ChatGPT, DALL-E, Stable Diffusion, and other generative AIs have taken the world by storm. They create fabulous poetry and images. They’re seeping into every nook of our world, from marketing to writing legal briefs and drug discovery. They seem like the poster child for a man-machine mind meld success story.
But under the hood, things are looking less peachy. These systems are massive energy hogs, requiring data centers that spit out thousands of tons of carbon emissions—further stressing an already volatile climate—and suck up billions of dollars. As the neural networks become more sophisticated and more widely used, energy consumption is likely to skyrocket even more.
Plenty of ink has been spilled on generative AI’s carbon footprint. Its energy demand could be its downfall, hindering development as it further grows. Using current hardware, generative AI is “expected to stall soon if it continues to rely on standard computing hardware,” said Dr. Hechen Wang at Intel Labs.
It’s high time we build sustainable AI.
This week, a study from IBM took a practical step in that direction. They created a 14-nanometer analog chip packed with 35 million memory units. Unlike current chips, computation happens directly within those units, nixing the need to shuttle data back and forth—in turn saving energy.

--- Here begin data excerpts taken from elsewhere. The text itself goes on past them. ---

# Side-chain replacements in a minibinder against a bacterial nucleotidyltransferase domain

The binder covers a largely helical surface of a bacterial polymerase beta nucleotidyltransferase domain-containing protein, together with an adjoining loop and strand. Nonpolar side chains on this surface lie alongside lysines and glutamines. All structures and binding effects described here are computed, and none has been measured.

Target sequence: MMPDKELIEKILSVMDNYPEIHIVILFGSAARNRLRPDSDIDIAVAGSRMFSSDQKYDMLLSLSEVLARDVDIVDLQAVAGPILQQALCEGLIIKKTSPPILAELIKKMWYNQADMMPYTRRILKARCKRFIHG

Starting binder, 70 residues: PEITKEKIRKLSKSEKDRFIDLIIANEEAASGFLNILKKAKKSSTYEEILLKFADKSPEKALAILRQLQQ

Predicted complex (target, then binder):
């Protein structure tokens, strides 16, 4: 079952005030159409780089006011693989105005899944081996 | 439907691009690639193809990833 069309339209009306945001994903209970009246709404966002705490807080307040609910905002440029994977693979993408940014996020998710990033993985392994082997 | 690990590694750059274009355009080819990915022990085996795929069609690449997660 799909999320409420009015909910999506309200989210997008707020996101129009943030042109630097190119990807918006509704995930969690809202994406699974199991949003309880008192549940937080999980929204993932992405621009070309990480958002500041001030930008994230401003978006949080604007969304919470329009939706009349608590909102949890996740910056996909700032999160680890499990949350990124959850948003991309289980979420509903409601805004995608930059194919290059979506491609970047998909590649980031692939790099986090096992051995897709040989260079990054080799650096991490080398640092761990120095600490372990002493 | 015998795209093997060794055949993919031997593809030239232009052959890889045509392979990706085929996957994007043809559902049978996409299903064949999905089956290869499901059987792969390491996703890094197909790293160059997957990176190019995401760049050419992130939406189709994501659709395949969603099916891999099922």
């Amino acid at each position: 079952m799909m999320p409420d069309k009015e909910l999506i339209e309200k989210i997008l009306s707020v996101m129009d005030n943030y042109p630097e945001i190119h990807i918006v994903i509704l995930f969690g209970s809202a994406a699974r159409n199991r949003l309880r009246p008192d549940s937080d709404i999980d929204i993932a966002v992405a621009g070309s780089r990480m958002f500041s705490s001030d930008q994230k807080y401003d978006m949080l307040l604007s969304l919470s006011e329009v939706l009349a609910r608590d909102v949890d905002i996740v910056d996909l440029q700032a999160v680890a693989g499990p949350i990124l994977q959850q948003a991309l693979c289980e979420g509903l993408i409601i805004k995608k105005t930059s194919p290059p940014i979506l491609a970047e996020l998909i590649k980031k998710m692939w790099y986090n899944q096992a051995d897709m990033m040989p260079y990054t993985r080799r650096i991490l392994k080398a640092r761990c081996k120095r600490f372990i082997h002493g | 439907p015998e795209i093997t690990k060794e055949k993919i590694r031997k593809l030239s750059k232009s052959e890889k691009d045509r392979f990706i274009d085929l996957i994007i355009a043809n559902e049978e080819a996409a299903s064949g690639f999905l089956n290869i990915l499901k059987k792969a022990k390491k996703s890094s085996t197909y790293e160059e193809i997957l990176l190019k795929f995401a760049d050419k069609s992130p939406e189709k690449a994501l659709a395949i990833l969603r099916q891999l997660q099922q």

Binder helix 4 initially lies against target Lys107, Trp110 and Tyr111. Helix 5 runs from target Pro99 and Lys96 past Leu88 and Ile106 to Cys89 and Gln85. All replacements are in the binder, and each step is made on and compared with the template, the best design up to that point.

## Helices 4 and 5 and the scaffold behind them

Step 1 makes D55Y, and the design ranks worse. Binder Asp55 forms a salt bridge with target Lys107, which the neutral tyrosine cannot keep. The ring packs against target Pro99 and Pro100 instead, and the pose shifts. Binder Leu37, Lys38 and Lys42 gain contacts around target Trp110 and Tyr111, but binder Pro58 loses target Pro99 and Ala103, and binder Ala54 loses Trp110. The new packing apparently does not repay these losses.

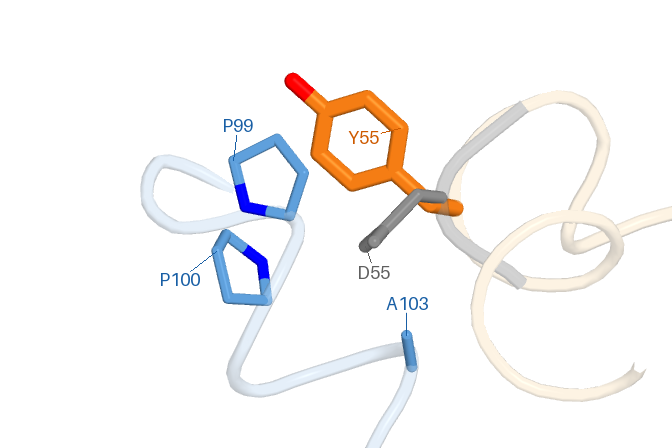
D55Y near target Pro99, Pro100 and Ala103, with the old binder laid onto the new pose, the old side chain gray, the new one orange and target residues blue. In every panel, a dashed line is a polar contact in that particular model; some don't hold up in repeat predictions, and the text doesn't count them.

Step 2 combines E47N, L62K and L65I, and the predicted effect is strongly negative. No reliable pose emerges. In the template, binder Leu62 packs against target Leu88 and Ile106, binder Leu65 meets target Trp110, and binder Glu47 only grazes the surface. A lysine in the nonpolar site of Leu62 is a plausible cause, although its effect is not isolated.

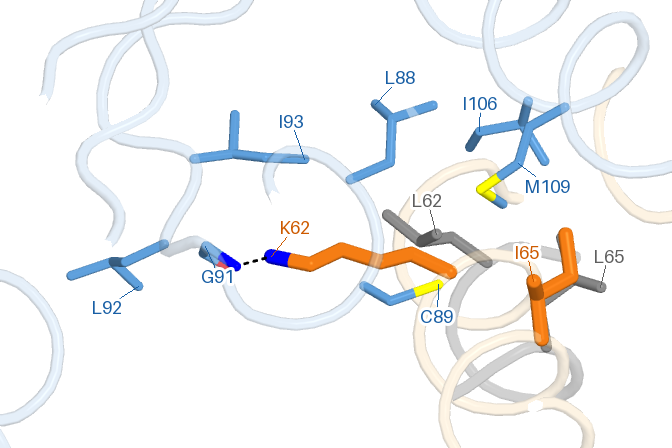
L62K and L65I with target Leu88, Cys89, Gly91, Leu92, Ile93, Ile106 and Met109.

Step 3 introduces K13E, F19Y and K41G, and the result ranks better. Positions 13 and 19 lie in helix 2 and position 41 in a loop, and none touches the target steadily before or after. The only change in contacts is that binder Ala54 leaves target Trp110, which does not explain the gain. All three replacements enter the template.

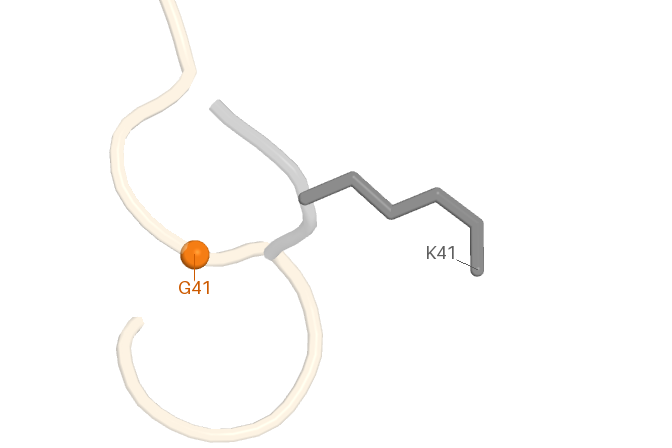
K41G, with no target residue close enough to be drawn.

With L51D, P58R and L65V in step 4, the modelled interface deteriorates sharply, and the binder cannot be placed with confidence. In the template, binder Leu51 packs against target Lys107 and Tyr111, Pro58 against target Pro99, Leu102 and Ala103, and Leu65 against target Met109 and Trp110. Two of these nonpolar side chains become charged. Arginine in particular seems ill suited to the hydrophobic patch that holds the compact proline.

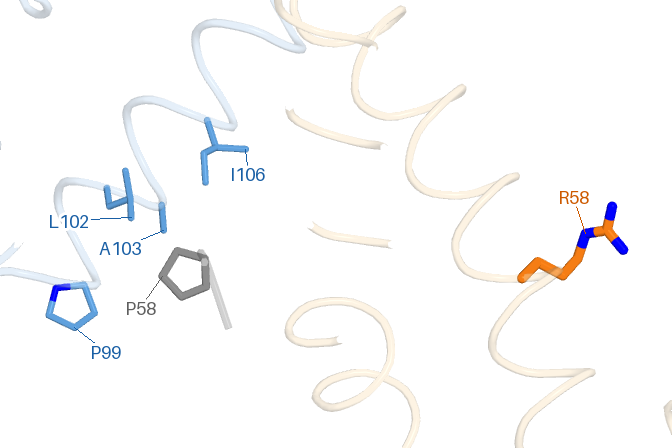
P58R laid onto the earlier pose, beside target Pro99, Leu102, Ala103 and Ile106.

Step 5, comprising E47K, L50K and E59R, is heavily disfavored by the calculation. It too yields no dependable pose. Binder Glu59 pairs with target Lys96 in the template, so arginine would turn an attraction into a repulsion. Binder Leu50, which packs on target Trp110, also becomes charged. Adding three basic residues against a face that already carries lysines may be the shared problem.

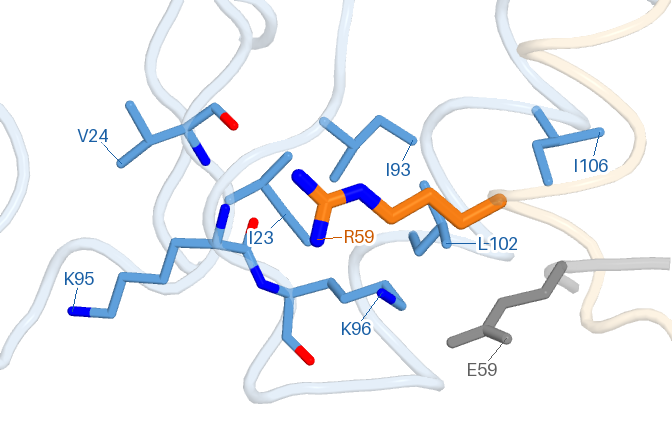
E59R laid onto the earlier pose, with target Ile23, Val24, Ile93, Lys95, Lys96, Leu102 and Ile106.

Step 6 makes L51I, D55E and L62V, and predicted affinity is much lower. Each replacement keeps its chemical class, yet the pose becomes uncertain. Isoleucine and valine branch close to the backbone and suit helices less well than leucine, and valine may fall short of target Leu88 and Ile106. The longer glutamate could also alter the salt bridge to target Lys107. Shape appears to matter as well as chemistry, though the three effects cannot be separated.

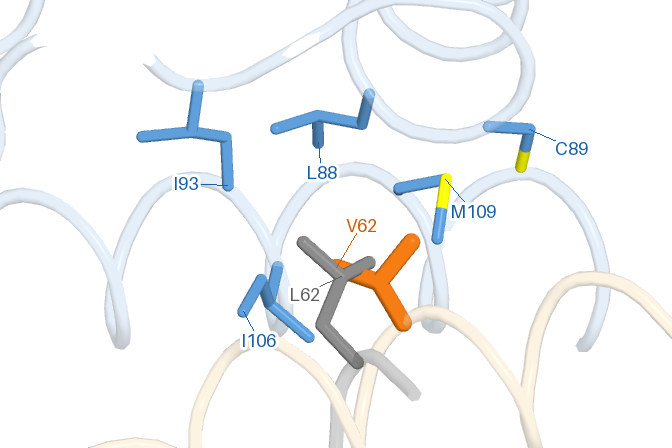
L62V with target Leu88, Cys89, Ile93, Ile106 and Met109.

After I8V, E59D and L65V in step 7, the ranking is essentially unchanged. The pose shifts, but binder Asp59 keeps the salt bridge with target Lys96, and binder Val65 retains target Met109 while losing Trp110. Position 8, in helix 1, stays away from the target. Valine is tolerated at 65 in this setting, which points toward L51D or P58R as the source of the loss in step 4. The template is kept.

Data shuttling can increase energy consumption anywhere from 3 to 10,000 times above what’s required for the actual computation, said Wang.
The chip was highly efficient when challenged with two speech recognition tasks. One, Google Speech Commands, is small but practical. Here, speed is key. The other, Librispeech, is a mammoth system that helps transcribe speech to text, taxing the chip’s ability to process massive amounts of data.

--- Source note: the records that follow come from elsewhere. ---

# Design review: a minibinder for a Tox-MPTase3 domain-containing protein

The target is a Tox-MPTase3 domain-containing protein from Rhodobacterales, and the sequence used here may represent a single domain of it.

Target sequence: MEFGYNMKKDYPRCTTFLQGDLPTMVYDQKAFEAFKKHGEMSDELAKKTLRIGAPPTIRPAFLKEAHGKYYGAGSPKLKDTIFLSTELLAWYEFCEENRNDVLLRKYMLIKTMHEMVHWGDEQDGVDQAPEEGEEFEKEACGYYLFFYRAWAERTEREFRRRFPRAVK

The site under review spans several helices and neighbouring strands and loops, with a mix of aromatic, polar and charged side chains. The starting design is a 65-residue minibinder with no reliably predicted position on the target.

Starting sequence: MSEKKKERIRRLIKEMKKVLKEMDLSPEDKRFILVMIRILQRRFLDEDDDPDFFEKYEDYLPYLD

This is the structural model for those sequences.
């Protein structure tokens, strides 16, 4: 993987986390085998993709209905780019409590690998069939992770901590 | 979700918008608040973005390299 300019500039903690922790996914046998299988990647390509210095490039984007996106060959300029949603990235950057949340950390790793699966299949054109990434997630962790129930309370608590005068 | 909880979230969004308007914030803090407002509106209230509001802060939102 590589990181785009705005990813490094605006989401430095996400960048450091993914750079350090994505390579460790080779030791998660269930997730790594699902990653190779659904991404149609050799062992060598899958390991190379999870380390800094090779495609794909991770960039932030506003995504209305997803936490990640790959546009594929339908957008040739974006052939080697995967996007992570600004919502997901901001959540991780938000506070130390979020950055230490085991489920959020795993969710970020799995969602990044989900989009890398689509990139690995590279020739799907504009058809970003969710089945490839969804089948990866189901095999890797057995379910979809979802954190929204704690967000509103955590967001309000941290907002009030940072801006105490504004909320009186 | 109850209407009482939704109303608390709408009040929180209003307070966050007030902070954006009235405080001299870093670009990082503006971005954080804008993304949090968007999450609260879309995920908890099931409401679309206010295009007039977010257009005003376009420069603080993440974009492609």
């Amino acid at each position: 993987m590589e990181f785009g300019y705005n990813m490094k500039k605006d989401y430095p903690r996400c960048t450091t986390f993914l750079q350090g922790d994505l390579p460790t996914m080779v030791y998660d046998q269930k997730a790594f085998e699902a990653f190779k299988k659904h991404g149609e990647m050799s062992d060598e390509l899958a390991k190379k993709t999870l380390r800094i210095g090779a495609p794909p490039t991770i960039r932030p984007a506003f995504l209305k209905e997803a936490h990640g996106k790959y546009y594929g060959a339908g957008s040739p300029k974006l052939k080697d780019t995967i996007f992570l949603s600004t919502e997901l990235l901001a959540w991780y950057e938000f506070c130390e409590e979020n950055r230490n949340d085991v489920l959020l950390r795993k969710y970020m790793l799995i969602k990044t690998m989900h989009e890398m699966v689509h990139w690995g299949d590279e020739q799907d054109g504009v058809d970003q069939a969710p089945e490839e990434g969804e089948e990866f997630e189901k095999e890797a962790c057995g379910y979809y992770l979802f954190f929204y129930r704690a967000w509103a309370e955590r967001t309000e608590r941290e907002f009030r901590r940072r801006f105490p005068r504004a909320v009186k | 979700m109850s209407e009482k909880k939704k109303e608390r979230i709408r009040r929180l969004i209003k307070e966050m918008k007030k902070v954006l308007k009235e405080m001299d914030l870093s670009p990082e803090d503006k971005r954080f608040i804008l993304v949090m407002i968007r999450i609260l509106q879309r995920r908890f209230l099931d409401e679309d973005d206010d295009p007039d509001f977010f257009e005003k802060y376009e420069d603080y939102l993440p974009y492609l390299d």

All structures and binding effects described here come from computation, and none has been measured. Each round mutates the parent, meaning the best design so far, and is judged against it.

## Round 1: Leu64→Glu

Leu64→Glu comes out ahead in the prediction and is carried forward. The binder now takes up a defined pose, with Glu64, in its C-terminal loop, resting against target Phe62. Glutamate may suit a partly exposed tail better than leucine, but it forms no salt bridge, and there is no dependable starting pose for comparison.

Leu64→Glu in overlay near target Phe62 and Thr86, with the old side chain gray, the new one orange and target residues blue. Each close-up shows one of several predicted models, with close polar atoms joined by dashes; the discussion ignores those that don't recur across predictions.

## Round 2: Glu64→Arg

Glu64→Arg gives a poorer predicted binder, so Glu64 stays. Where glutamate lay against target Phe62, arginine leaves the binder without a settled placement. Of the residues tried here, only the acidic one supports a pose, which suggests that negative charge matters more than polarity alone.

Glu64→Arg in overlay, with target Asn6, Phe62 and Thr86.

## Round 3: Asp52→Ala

When pitted against conventional computers, the chip performed equally as accurately but finished the job faster and with far less energy, using less than a tenth of what’s normally required for some tasks.

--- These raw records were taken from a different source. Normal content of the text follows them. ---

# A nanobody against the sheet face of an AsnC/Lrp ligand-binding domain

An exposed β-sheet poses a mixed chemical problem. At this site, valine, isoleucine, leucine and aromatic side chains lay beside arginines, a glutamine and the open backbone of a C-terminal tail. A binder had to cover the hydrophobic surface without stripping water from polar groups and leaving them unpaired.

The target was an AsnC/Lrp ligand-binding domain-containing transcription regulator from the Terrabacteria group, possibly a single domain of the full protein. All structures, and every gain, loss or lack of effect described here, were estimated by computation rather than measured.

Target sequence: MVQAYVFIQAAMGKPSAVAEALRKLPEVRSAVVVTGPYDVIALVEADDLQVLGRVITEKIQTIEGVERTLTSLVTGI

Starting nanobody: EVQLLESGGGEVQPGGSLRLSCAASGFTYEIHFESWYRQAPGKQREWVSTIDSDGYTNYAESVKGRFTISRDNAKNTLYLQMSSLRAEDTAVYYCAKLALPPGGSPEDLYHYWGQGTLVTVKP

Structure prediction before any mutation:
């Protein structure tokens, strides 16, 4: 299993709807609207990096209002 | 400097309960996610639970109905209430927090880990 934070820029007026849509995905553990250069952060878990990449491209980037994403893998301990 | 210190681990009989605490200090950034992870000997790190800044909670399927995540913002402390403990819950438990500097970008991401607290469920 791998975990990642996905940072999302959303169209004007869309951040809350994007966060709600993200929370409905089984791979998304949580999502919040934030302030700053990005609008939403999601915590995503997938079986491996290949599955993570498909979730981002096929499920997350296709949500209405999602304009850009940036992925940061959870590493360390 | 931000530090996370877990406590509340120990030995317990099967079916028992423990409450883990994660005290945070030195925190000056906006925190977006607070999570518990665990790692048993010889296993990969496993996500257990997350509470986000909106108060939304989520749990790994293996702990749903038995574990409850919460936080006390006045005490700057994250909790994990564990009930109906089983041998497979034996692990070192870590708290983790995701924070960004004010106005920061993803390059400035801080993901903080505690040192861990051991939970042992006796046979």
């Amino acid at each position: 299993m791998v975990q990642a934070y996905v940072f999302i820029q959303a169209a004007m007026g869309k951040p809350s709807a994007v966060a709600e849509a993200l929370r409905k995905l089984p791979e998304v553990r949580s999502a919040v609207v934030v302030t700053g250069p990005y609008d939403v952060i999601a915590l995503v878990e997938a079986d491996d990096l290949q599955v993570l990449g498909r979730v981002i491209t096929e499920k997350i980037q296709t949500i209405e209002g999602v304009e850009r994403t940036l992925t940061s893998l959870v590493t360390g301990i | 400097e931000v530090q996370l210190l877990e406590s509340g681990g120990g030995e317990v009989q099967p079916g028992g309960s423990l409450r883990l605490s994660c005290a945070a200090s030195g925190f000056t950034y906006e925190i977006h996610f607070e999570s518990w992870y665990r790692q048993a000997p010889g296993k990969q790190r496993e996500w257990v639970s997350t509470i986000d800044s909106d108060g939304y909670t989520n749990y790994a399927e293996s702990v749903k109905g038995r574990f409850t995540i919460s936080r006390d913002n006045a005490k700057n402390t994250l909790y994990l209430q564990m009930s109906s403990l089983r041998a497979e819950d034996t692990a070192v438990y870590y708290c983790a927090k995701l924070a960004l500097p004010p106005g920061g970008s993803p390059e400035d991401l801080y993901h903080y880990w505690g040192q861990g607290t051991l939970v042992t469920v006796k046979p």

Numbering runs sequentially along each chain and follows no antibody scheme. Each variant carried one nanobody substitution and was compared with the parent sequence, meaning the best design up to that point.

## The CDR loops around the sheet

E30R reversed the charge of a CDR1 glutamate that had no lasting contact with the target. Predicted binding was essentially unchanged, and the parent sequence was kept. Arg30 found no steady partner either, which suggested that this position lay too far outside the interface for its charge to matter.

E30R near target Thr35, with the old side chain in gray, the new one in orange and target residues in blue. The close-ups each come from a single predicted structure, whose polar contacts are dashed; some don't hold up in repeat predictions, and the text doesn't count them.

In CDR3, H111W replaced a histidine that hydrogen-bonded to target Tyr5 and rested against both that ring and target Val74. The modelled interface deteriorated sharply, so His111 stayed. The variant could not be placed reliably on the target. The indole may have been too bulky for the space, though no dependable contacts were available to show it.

“These are, to our knowledge, the first demonstrations of commercially relevant accuracy levels on a commercially relevant model…with efficiency and massive parallelism” for an analog chip, the team said.
This is hardly the first analog chip. However, it pushes the idea of neuromorphic computing into the realm of practicality—a chip that could one day power your phone, smart home, and other devices with an efficiency near that of the brain.
Current computers are built on the Von Neumann architecture. Think of it as a house with multiple rooms. One, the central processing unit (CPU), analyzes data. Another stores memory.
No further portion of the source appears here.